Сила бессильных (Гавел) - страница 8

Идеология как интерпретация действительности на уровне власти в конце концов всегда подчинена государственным интересам; поэтому она имеет естественную тенденцию к отрыву от действительности, созданию «мира иллюзий» и ритуалов. В том обществе, где существует борьба за власть, а следовательно, и общественный контроль над властью, существует, естественно, и общественный контроль за тем, что власть идеологически закрепляет. В этих обстоятельствах, следовательно, всегда действуют определенные коррективы, препятствующие идеологии полностью оторваться от действительности. В условиях тоталитаризма эти коррективы, разумеется, исчезают, и ничто, таким образом, не препятствует идеологии все более отдаляться от действительности и постепенно превращаться в то, чем она и является в посттоталитарной системе: в мир «иллюзий», всего лишь в ритуал, в формализованный язык с разорванными семантическими связями, превращенный в систему ритуальных атрибутов, замещающих действительность псевдодействительностью.

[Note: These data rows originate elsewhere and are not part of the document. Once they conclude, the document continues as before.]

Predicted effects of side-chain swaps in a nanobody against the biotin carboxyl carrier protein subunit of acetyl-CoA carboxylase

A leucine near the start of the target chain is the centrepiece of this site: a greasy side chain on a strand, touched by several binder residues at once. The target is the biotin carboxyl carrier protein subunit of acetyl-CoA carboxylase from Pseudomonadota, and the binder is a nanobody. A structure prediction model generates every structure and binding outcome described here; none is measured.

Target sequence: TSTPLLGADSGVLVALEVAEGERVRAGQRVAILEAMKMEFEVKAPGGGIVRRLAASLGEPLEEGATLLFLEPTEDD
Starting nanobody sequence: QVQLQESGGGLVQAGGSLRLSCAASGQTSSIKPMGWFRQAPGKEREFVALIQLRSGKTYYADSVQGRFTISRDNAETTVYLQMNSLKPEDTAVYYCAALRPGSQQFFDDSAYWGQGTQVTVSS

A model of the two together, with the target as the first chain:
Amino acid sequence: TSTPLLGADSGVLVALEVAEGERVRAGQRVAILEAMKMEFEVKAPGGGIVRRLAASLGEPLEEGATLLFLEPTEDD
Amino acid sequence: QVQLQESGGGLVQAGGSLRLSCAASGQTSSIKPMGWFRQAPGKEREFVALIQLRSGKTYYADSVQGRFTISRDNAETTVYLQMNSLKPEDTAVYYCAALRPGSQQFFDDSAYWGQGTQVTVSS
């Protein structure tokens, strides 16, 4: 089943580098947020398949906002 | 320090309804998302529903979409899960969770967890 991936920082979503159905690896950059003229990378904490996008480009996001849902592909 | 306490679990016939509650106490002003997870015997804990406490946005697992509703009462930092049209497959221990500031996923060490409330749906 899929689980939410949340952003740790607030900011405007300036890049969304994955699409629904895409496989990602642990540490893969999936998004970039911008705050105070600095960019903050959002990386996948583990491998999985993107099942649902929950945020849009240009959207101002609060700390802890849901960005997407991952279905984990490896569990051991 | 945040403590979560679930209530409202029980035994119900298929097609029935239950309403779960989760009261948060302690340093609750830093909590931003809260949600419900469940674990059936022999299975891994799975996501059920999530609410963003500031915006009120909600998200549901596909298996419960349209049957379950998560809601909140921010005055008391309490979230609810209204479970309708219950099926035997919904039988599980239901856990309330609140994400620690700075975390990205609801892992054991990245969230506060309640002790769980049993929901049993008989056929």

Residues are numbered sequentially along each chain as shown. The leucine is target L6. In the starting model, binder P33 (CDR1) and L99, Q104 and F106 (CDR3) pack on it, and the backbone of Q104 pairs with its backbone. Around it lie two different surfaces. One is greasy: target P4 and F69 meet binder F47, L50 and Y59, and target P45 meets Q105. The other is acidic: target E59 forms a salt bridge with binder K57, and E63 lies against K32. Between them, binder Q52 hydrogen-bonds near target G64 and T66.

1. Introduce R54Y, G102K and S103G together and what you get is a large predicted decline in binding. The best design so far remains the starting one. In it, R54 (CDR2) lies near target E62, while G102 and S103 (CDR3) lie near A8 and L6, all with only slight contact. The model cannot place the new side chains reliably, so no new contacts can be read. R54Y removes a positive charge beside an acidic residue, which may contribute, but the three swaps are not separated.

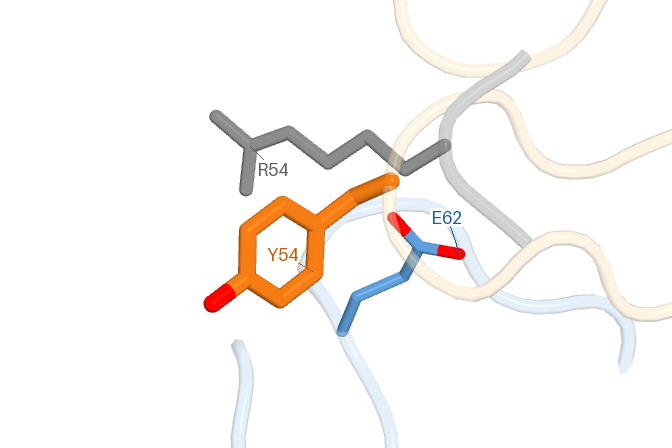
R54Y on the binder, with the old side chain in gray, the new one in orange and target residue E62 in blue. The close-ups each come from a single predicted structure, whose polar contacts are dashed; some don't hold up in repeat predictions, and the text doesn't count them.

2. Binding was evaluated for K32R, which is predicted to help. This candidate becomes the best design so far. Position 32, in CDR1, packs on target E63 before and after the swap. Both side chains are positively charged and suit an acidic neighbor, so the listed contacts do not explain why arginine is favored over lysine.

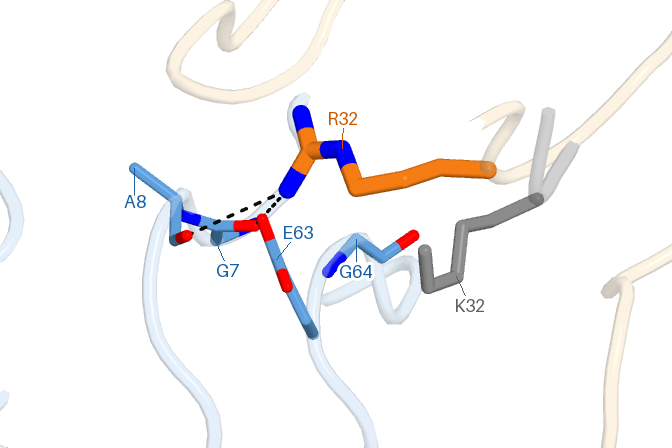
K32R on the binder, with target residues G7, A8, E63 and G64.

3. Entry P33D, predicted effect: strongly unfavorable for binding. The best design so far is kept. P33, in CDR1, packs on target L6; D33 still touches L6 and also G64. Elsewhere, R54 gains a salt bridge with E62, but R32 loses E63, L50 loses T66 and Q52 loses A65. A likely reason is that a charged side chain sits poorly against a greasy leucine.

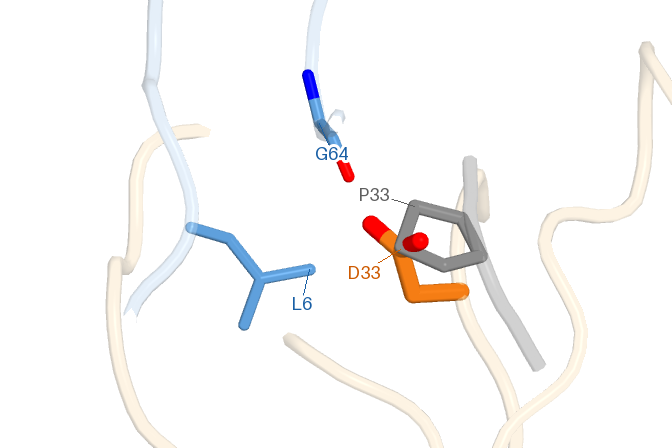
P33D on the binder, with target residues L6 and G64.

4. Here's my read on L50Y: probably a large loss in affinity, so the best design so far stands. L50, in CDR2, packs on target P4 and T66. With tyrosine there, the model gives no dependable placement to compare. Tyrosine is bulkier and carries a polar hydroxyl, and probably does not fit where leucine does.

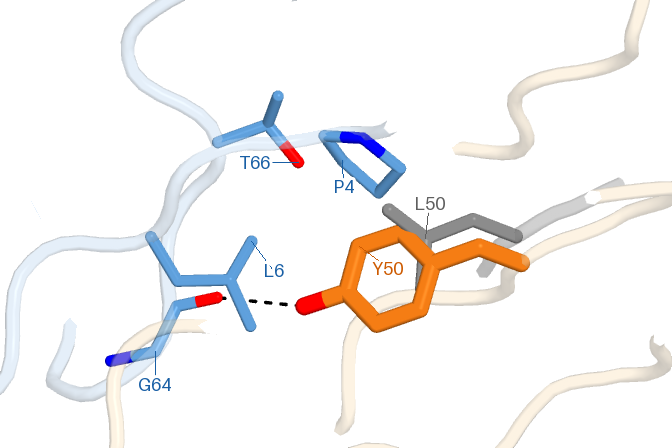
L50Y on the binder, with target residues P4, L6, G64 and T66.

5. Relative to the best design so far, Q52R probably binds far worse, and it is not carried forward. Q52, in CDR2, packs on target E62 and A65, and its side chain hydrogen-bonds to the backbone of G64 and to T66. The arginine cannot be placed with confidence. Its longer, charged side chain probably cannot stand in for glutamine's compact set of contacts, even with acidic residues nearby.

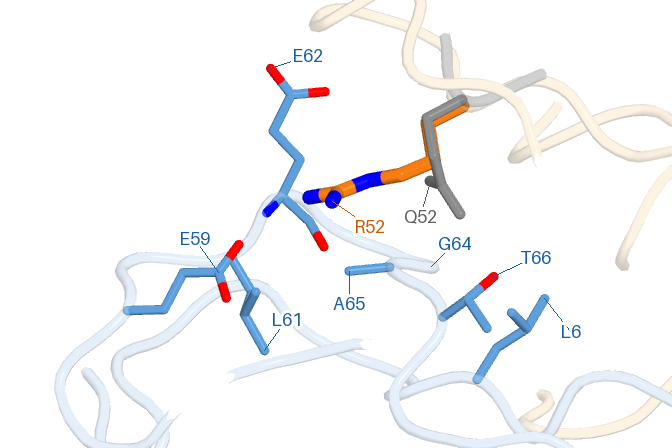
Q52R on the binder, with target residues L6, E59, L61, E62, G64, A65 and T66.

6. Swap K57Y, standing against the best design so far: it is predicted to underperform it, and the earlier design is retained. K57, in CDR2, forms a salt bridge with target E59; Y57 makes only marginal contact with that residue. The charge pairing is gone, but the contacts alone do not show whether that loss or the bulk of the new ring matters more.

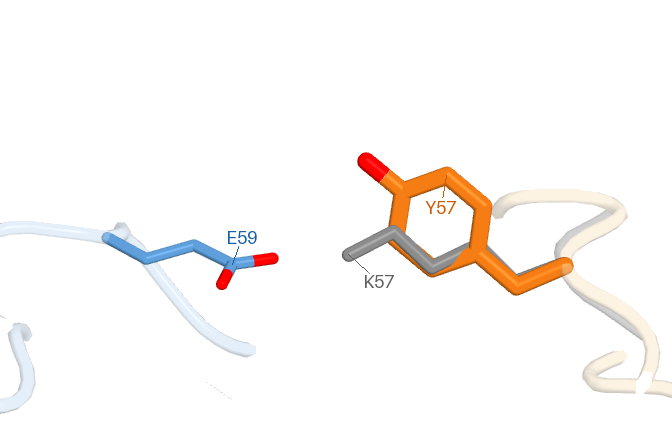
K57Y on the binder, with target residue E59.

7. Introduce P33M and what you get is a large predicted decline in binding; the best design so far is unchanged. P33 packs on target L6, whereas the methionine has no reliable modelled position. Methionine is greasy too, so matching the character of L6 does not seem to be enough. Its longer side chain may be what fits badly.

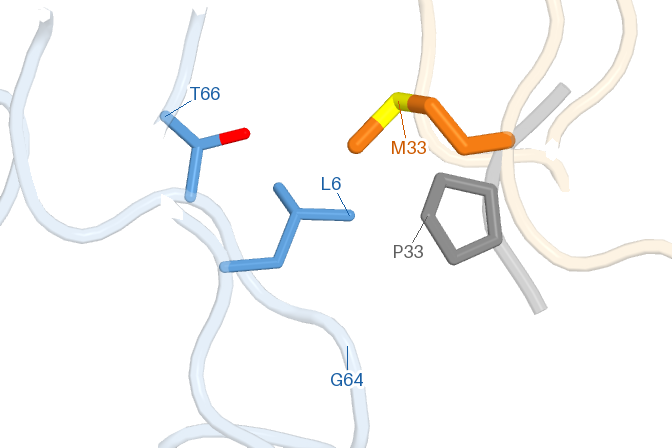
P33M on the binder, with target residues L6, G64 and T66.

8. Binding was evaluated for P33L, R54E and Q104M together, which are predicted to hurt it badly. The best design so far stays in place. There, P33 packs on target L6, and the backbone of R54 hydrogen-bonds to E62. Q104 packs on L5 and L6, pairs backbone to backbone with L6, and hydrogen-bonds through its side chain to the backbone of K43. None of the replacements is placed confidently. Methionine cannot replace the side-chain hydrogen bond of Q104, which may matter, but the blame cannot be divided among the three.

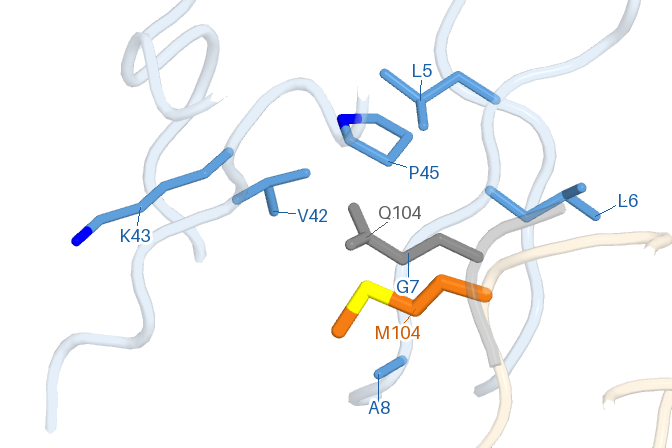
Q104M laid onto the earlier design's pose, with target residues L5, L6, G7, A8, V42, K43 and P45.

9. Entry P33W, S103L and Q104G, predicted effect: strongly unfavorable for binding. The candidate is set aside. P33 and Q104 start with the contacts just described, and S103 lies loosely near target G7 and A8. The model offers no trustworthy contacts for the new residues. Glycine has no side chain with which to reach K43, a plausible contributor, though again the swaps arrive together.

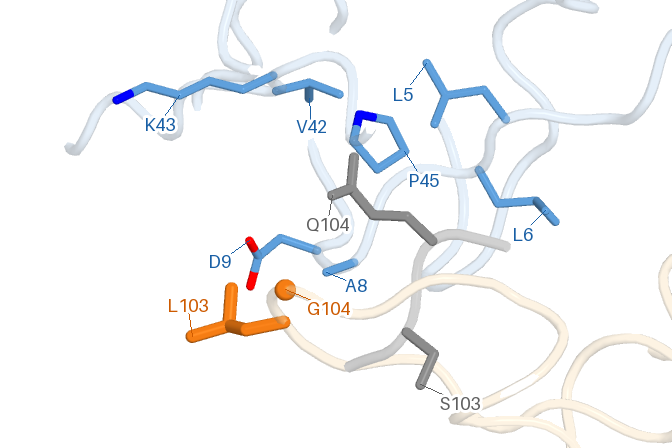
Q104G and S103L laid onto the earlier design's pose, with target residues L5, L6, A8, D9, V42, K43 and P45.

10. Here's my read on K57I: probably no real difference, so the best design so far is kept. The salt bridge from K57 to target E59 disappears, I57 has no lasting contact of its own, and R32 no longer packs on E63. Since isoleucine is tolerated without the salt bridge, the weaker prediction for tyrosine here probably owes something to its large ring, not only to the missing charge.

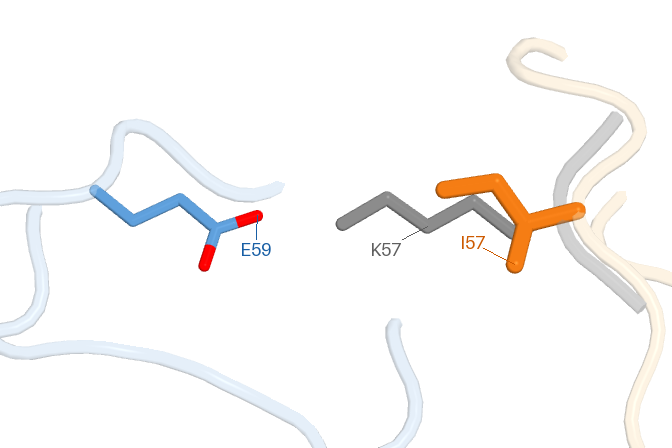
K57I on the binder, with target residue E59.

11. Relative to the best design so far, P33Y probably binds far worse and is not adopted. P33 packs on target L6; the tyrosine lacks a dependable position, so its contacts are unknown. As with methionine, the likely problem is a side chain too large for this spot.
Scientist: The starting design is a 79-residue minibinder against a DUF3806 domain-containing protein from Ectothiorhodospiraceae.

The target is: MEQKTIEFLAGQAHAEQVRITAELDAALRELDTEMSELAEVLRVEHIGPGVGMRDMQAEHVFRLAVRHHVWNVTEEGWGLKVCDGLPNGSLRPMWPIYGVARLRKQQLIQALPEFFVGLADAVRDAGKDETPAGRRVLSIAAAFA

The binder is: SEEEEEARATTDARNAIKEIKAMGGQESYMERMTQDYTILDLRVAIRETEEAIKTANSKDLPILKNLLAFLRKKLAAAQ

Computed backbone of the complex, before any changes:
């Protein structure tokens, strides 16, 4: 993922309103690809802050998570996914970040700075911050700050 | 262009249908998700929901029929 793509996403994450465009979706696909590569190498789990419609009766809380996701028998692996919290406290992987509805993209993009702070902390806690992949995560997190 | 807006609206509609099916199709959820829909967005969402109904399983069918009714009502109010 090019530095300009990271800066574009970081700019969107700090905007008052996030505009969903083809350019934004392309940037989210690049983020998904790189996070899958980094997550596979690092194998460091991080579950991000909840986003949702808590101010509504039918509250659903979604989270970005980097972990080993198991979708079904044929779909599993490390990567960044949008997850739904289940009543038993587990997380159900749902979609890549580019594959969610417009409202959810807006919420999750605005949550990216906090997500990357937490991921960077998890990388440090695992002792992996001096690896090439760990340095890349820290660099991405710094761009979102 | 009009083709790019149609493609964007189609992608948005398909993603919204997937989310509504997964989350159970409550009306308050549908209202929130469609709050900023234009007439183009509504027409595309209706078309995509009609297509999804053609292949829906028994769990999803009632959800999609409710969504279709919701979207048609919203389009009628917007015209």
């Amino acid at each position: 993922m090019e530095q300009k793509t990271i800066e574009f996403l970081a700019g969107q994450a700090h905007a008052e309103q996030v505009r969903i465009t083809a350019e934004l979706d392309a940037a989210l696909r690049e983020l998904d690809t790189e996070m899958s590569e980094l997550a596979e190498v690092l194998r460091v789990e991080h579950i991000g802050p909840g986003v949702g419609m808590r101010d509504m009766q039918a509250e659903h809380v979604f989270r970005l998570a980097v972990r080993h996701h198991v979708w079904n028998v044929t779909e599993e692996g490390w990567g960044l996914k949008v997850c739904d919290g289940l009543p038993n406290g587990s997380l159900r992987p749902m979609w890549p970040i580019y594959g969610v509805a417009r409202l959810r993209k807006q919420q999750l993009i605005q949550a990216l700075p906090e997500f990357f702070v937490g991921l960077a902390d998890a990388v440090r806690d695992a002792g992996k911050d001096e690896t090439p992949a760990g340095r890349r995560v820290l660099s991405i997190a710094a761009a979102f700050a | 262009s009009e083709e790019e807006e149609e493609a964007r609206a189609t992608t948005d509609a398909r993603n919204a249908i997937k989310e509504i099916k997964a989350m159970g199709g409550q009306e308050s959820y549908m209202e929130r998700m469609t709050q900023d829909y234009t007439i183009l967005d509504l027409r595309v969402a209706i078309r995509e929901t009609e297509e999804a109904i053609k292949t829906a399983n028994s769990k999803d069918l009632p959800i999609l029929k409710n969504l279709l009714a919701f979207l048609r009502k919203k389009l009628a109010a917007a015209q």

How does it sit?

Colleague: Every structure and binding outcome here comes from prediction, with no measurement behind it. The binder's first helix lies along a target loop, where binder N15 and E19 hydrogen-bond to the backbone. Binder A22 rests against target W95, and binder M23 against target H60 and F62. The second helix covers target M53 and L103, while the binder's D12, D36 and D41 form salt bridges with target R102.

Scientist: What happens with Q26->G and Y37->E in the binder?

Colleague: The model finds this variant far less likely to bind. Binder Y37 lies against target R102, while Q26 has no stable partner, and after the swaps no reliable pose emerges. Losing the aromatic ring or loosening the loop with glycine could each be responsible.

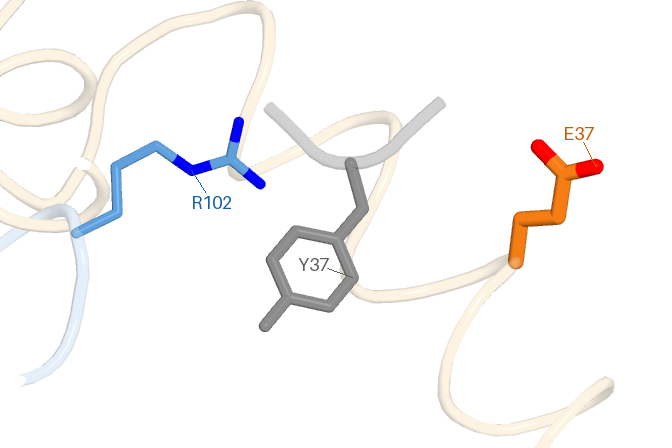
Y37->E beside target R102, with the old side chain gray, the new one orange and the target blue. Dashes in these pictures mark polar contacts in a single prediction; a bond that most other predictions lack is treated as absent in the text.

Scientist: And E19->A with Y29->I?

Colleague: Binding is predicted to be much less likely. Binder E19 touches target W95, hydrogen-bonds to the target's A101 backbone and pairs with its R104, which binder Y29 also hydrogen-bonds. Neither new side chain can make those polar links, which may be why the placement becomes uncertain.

Идеология в то же время становится, как мы видели, все более важной составной частью и опорой власти — как ее «алибистическое» подтверждениеf и как внутренне связующий принцип. С ростом этого значения и с продолжающимся отрывом от действительности она приобретает исключительную реальную силу, сама становится действительностью, хотя и действительностью особого рода, имеющей на определенных уровнях (и прежде всего «внутри» власти) в итоге больший вес, чем действительность как таковая: идеология все более зиждется на браваде ритуалов, нежели на реальной действительности, которая за ней скрыта; значение явлений вытекает не из них самих, а из их понятийного включения в идеологический контекст; не действительность воздействует на тезис, а тезис — на действительность.

Власть, таким образом, ближе к идеологии, чем к действительности, из тезиса черпает свою силу, от тезиса полностью зависит.

Это, конечно, неизбежно ведет к тому, что тезис, или шире — идеология, в конце концов перестают (и в этом парадокс) служить власти, а власть начинает служить им; идеология как бы «экспроприировала власть» у самой власти, как бы сама становится диктатором. Складывается впечатление, что сам тезис, сам ритуал, сама идеология распоряжаются людьми, а вовсе не люди ими.

Поскольку идеология является главной гарантией внутренней прочности власти, то она становится одновременно и все более значительным условием ее преемственности; в то время, как в «классической» диктатуре право наследования является все же проблематичным — и возможные претенденты, не имея иных средств утвердиться, прибегают к «голой» силовой конфронтации, — то в посттоталитарной системе власть переходит от одного лица к другому, от группировки к группировке и от поколения к поколению существенно более гладким способом, а именно функцию нового «ring-maker» при отборе руководящих кадров выполняет ритуальная легитимация; способность опереться на ритуал, одушевить его и обеспечить претендентам, как говорится, «путь наверх».